ECS-type scaling groups
|
API metric |
Console metric |
Description |
|
CpuUtilization |
(ECS) Average CPU Utilization |
Average CPU usage across instances |
|
IntranetRx |
(ECS) Average Inbound Internal Traffic |
Average inbound traffic over the internal network |
|
IntranetTx |
(ECS) Average Outbound Internal Traffic |
Average outbound traffic over the internal network |
|
ClassicInternetRx / VpcInternetRx |
(ECS) Average Inbound Public Traffic |
Average inbound traffic from the Internet. Uses classic network or VPC based on the Network Type of the scaling group. |
|
ClassicInternetTx / VpcInternetTx |
(ECS) Average Outbound Public Traffic |
Average outbound traffic to the Internet. Uses classic network or VPC based on the Network Type of the scaling group. |
|
MemoryUtilization |
(Agent) Memory |
Memory usage collected by the CloudMonitor agent |
|
LoadBalancerRealServerAverageQps |
(ALB) QPS per Backend Server |
Queries per second per backend server. Requires an ALB Server Group to be configured. |
Elastic Container Instance-type scaling groups
|
API metric |
Console metric |
Description |
|
EciPodCpuUtilization |
CPU Utilization |
Average CPU usage across pods |
|
EciPodMemoryUtilization |
Memory |
Average memory usage across pods |
|
LoadBalancerRealServerAverageQps |
(ALB) QPS per Backend Server |
Queries per second per backend server. Requires an ALB Server Group to be configured. |
Disable scale-in
By default, a target tracking scaling rule creates both scale-out and scale-in event-triggered tasks. Turn on Disable Scale-in to prevent the rule from removing instances.
When Disable Scale-in is on:
-
Only a scale-out event-triggered task is created. No scale-in task is created.
-
Use other methods to handle scale-in, such as a separate event-triggered task with a simple scaling rule.
When Disable Scale-in is off, both scale-out and scale-in tasks are created.
Configure Disable Scale-in through either method:
-
Console: In the Create Scaling Rule dialog box, turn on the toggle next to Disable Scale-in.
-
API: Set
DisableScaleIntotruein the CreateScalingRule operation.
Configure instance warmup time
Instance Warmup Time is the period a newly added instance needs before it can serve production traffic. During warmup, Auto Scaling does not collect metric data from the instance. This prevents premature scaling triggered by incomplete metric data.

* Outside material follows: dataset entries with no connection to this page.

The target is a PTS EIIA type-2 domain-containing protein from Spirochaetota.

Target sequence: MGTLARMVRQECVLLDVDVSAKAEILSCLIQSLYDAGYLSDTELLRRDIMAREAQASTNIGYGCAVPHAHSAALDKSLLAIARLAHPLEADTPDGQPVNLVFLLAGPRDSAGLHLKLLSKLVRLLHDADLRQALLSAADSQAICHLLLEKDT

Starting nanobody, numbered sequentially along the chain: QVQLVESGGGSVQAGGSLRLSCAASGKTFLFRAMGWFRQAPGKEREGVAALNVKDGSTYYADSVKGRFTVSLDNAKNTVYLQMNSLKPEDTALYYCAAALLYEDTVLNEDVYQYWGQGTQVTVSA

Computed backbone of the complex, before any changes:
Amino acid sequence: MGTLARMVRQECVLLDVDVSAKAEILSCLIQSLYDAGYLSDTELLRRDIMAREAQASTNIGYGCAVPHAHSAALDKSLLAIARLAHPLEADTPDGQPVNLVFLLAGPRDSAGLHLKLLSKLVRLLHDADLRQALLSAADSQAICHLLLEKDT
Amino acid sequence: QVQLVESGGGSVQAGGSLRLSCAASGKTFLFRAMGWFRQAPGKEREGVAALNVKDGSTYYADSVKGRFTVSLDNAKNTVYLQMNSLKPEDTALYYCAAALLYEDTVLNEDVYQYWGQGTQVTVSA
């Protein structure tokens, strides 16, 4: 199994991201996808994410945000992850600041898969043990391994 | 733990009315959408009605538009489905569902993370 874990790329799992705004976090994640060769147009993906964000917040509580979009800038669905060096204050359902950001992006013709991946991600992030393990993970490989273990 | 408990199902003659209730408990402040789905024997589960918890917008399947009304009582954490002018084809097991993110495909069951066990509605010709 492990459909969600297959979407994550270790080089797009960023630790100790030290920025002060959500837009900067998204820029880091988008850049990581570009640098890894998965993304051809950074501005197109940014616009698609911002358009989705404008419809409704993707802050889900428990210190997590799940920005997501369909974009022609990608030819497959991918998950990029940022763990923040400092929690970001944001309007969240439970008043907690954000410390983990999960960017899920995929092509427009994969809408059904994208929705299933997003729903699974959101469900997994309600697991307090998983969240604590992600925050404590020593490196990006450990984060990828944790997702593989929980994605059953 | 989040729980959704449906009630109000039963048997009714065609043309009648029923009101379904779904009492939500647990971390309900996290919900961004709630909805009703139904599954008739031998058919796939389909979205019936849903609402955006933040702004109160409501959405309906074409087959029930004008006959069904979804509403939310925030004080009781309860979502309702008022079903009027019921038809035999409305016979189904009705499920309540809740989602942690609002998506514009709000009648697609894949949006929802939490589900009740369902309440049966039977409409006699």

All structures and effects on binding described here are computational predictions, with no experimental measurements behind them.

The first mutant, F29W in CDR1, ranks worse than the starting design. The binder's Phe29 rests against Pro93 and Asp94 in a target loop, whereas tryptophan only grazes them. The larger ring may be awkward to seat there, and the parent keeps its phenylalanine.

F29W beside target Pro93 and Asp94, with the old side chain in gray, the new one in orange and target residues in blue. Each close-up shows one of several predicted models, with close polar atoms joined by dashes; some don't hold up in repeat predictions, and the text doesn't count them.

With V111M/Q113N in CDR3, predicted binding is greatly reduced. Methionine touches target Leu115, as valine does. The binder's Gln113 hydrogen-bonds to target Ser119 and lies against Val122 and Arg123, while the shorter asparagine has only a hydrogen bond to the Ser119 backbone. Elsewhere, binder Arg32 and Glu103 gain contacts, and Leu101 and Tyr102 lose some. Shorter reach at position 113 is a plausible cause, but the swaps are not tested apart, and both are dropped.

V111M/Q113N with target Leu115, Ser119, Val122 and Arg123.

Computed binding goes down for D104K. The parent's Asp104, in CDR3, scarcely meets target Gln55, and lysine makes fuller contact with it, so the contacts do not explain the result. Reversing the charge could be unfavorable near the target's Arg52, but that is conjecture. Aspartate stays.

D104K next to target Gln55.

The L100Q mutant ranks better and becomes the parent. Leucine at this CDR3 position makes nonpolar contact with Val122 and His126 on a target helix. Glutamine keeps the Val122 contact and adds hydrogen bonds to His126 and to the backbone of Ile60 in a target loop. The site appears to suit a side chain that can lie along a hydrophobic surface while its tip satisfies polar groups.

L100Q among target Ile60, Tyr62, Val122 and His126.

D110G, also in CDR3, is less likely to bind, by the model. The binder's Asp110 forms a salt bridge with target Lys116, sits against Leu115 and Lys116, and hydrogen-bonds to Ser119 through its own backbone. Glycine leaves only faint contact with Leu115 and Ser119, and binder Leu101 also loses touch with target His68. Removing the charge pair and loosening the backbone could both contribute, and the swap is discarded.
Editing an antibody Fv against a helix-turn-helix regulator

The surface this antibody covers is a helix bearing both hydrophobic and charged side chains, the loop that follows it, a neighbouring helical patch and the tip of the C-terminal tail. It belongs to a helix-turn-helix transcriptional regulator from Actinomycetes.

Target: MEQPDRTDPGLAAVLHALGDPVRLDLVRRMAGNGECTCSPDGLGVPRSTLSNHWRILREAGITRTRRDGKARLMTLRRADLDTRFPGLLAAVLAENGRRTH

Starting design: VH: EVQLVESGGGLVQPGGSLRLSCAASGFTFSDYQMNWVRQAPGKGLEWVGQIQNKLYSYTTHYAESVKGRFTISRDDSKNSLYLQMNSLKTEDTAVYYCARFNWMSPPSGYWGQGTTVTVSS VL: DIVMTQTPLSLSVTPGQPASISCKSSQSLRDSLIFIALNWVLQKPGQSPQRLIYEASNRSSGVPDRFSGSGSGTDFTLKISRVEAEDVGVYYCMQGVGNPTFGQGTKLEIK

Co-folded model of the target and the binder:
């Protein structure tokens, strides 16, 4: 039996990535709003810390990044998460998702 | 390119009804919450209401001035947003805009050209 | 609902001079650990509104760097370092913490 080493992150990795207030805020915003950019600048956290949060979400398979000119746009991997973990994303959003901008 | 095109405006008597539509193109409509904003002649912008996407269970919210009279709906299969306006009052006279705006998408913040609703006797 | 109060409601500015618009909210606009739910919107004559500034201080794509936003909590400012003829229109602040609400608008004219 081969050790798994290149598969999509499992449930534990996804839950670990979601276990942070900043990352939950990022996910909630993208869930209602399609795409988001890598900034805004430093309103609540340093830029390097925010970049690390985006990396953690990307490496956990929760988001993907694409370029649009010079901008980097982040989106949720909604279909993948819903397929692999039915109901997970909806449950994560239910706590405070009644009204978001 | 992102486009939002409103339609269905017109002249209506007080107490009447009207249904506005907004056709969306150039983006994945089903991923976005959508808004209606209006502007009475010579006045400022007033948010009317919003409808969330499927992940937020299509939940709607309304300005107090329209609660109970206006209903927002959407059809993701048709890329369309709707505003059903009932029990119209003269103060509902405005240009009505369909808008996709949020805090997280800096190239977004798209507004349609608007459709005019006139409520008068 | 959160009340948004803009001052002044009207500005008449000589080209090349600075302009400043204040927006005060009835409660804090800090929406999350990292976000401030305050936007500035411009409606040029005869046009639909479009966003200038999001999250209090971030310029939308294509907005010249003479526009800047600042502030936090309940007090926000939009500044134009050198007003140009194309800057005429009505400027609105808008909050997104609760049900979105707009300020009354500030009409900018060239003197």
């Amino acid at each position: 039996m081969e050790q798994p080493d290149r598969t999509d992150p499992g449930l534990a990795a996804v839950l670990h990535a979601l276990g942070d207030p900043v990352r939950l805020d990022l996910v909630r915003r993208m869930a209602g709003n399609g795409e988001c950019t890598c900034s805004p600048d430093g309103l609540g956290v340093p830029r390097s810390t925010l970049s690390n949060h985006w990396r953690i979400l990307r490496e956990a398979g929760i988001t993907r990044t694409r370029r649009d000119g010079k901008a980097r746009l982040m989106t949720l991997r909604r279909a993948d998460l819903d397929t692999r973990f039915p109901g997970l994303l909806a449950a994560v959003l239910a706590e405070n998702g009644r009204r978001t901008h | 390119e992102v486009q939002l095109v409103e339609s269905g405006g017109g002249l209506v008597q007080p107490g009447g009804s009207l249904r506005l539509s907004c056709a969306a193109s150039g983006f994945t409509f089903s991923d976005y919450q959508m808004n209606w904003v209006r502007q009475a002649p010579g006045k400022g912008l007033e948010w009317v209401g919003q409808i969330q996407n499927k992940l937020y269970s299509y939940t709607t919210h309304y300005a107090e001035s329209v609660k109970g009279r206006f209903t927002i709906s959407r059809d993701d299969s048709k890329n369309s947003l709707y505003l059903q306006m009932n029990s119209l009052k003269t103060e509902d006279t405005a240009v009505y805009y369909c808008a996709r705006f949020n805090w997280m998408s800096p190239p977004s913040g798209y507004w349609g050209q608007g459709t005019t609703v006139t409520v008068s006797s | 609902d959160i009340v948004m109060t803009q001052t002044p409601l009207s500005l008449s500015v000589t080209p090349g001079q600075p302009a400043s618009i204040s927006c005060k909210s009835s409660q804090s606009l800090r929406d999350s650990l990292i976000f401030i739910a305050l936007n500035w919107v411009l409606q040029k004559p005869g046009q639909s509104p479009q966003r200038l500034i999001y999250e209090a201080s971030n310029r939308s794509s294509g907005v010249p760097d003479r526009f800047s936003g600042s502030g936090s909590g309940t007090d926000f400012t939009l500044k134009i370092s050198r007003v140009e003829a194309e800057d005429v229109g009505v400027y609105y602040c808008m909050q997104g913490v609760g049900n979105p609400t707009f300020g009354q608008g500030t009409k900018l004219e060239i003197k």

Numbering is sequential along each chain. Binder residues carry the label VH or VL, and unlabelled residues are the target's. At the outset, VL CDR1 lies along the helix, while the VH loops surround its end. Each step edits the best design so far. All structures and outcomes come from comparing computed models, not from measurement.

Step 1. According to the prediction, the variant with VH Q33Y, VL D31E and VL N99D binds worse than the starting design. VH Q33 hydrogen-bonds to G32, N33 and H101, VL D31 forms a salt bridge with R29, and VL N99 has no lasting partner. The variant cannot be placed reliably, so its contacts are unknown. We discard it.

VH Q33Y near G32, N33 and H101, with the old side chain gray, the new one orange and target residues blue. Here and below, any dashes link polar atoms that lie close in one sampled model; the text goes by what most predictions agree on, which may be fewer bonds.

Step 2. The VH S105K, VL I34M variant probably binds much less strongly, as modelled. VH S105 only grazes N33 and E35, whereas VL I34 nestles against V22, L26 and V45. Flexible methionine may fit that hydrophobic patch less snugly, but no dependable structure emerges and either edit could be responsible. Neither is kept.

Set the warmup period based on the time required to deploy services, pass Server Load Balancer (SLB) health checks, and begin reporting stable metrics.
Behavior during warmup
-
The instance belongs to the scaling group but does not contribute to CloudMonitor metrics.
-
Instances being warmed up are not counted as the base for scale-out calculations.
-
During the warmup period, Auto Scaling rejects requests to execute scaling rules in the scaling group.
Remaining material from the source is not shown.